» Problem to work on: Beginning with the line that has "N66->T beside target F18, E21, E25 and M53.", write out each line down to the end of the records below exactly, and include no pictures.

Stored entries:
========================================

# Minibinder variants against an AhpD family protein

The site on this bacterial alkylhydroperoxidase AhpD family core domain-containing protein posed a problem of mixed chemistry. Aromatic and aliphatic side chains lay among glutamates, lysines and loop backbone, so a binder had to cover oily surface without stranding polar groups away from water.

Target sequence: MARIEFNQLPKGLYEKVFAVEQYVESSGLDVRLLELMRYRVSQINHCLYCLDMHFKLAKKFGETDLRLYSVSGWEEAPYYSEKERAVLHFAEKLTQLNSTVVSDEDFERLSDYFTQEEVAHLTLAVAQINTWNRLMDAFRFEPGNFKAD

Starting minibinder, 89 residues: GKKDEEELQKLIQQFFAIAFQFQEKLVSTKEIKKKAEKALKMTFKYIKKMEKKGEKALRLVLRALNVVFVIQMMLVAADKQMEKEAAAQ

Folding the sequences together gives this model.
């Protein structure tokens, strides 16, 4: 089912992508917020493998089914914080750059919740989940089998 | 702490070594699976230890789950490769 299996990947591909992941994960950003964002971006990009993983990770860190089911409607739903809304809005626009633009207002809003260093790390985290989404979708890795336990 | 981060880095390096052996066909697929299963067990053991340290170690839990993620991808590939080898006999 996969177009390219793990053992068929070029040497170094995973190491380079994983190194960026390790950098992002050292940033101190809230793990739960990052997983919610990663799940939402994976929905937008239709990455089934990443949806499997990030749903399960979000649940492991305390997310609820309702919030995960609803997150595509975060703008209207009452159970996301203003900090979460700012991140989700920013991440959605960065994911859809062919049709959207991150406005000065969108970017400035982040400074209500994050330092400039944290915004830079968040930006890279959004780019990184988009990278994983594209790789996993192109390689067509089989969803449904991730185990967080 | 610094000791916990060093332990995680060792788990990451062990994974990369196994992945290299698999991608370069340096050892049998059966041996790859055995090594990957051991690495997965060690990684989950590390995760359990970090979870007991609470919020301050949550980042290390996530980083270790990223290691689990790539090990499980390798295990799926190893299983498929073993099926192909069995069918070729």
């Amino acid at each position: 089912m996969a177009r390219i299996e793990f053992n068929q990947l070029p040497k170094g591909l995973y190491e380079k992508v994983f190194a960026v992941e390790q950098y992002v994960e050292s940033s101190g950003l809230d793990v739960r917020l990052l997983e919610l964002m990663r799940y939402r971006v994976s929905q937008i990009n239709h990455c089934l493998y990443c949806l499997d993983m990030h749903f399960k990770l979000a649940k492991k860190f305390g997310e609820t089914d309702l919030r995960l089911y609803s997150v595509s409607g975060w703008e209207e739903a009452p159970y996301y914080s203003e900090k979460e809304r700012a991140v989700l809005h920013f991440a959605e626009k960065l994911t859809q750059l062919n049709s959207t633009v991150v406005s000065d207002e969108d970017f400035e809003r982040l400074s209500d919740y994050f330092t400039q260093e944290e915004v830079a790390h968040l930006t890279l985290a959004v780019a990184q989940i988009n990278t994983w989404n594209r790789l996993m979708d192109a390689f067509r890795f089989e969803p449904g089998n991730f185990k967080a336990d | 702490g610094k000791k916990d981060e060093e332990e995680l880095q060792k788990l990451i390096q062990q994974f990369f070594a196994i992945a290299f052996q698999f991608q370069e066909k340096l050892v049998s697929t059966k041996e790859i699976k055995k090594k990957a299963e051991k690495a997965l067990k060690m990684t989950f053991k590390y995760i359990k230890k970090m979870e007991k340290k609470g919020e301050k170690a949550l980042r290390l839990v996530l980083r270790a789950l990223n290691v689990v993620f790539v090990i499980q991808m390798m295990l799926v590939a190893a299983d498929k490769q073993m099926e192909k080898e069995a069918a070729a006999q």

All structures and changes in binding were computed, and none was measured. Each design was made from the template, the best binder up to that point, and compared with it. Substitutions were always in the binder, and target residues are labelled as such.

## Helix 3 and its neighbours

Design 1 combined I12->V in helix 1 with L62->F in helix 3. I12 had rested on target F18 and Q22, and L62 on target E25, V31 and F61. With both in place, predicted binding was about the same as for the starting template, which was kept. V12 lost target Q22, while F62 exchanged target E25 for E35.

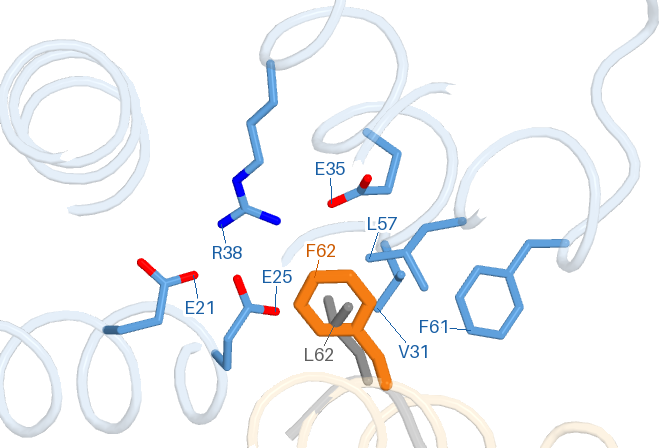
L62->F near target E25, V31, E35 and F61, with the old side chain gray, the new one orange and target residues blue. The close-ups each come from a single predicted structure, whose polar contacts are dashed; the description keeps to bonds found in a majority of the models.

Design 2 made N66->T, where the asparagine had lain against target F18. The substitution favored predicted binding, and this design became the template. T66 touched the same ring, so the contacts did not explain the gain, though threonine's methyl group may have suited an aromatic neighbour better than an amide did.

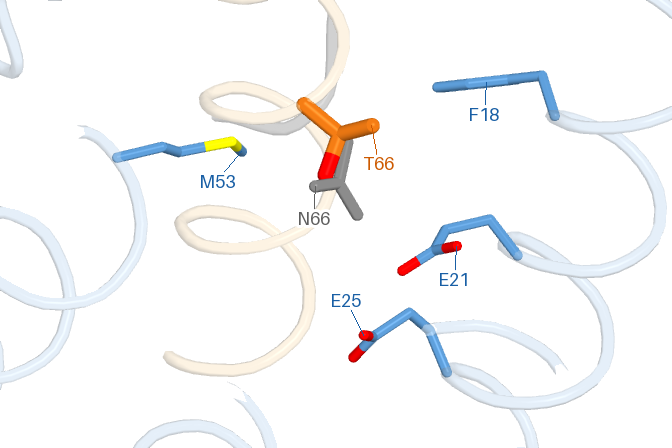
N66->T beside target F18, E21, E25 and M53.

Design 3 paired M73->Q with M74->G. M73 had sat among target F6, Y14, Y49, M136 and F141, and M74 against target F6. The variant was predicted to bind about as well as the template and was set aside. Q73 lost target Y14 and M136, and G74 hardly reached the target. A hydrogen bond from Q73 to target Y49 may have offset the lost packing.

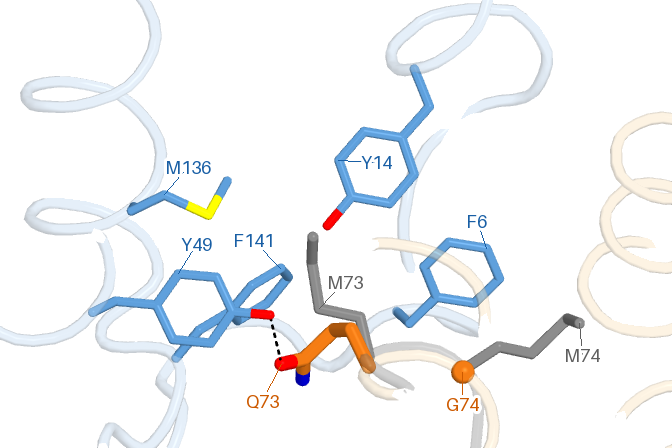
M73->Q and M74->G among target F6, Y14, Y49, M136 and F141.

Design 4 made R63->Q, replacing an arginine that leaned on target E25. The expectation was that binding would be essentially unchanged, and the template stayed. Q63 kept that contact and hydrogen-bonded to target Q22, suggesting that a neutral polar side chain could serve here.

========================================

» Output for this task:
N66->T beside target F18, E21, E25 and M53.

Design 3 paired M73->Q with M74->G. M73 had sat among target F6, Y14, Y49, M136 and F141, and M74 against target F6. The variant was predicted to bind about as well as the template and was set aside. Q73 lost target Y14 and M136, and G74 hardly reached the target. A hydrogen bond from Q73 to target Y49 may have offset the lost packing.

M73->Q and M74->G among target F6, Y14, Y49, M136 and F141.

Design 4 made R63->Q, replacing an arginine that leaned on target E25. The expectation was that binding would be essentially unchanged, and the template stayed. Q63 kept that contact and hydrogen-bonded to target Q22, suggesting that a neutral polar side chain could serve here.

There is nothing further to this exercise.